What the task asks: Leaving out the pictures, print exactly the lines from the one holding "## Helices 1 and 3 across the site" to the last line of the entries below, both included, and nothing more.

(Records from a data source)
════════════════════
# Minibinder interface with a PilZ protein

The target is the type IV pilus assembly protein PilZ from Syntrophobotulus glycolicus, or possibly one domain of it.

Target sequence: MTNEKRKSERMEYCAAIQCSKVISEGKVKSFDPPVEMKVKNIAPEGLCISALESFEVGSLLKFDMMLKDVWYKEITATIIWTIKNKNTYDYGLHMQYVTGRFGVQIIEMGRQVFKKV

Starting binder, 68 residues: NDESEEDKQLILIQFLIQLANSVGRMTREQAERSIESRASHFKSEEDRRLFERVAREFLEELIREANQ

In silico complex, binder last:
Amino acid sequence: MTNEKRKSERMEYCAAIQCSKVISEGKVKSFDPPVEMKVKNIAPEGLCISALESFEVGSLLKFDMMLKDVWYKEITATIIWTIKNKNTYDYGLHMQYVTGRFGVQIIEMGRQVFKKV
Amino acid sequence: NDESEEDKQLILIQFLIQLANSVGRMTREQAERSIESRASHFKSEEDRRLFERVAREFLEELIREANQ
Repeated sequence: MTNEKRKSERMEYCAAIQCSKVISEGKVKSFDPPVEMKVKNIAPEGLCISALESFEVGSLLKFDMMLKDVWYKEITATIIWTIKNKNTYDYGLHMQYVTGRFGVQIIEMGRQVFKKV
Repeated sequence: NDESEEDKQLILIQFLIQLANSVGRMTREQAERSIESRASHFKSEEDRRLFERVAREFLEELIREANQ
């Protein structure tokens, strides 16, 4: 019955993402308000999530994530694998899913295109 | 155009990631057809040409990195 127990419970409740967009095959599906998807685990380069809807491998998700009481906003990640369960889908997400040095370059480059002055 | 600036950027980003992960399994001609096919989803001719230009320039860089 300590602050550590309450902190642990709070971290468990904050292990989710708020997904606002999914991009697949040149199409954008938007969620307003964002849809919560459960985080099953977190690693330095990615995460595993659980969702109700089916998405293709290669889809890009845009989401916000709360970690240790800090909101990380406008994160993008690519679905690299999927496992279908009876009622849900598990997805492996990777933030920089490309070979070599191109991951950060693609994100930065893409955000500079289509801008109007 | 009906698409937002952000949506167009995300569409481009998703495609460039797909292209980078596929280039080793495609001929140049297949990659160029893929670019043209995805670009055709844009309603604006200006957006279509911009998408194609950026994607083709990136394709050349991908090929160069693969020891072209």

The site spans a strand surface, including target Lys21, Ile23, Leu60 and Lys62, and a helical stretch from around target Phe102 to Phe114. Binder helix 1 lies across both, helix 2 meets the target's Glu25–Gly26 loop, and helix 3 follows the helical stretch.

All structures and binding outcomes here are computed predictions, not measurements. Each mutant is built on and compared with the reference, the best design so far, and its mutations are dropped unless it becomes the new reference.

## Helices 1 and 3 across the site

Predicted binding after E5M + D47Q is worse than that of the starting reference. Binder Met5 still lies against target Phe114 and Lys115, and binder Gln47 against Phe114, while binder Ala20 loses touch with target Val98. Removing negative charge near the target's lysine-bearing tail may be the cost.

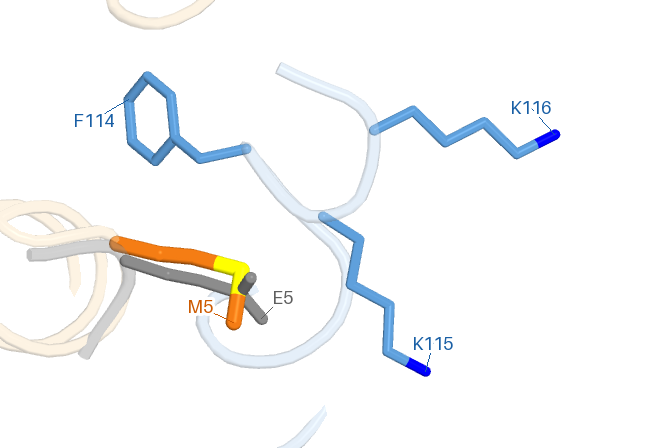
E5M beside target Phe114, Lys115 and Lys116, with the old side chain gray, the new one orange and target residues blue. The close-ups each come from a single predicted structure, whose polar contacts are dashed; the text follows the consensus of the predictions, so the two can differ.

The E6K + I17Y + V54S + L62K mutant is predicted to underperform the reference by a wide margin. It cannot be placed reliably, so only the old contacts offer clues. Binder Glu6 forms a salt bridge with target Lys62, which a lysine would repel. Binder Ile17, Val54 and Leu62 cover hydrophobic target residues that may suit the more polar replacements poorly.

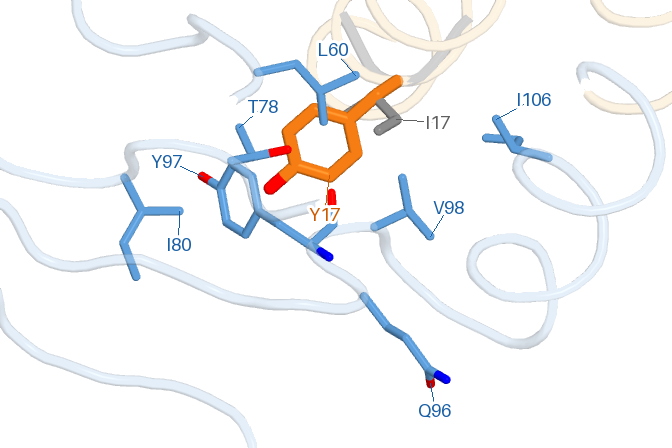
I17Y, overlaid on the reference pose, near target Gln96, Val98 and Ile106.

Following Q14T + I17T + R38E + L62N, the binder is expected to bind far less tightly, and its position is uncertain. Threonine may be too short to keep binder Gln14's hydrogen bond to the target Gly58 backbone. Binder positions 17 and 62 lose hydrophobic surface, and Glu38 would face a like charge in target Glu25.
════════════════════
Response to this task:
## Helices 1 and 3 across the site

Predicted binding after E5M + D47Q is worse than that of the starting reference. Binder Met5 still lies against target Phe114 and Lys115, and binder Gln47 against Phe114, while binder Ala20 loses touch with target Val98. Removing negative charge near the target's lysine-bearing tail may be the cost.

E5M beside target Phe114, Lys115 and Lys116, with the old side chain gray, the new one orange and target residues blue. The close-ups each come from a single predicted structure, whose polar contacts are dashed; the text follows the consensus of the predictions, so the two can differ.

The E6K + I17Y + V54S + L62K mutant is predicted to underperform the reference by a wide margin. It cannot be placed reliably, so only the old contacts offer clues. Binder Glu6 forms a salt bridge with target Lys62, which a lysine would repel. Binder Ile17, Val54 and Leu62 cover hydrophobic target residues that may suit the more polar replacements poorly.

I17Y, overlaid on the reference pose, near target Gln96, Val98 and Ile106.

Following Q14T + I17T + R38E + L62N, the binder is expected to bind far less tightly, and its position is uncertain. Threonine may be too short to keep binder Gln14's hydrogen bond to the target Gly58 backbone. Binder positions 17 and 62 lose hydrophobic surface, and Glu38 would face a like charge in target Glu25.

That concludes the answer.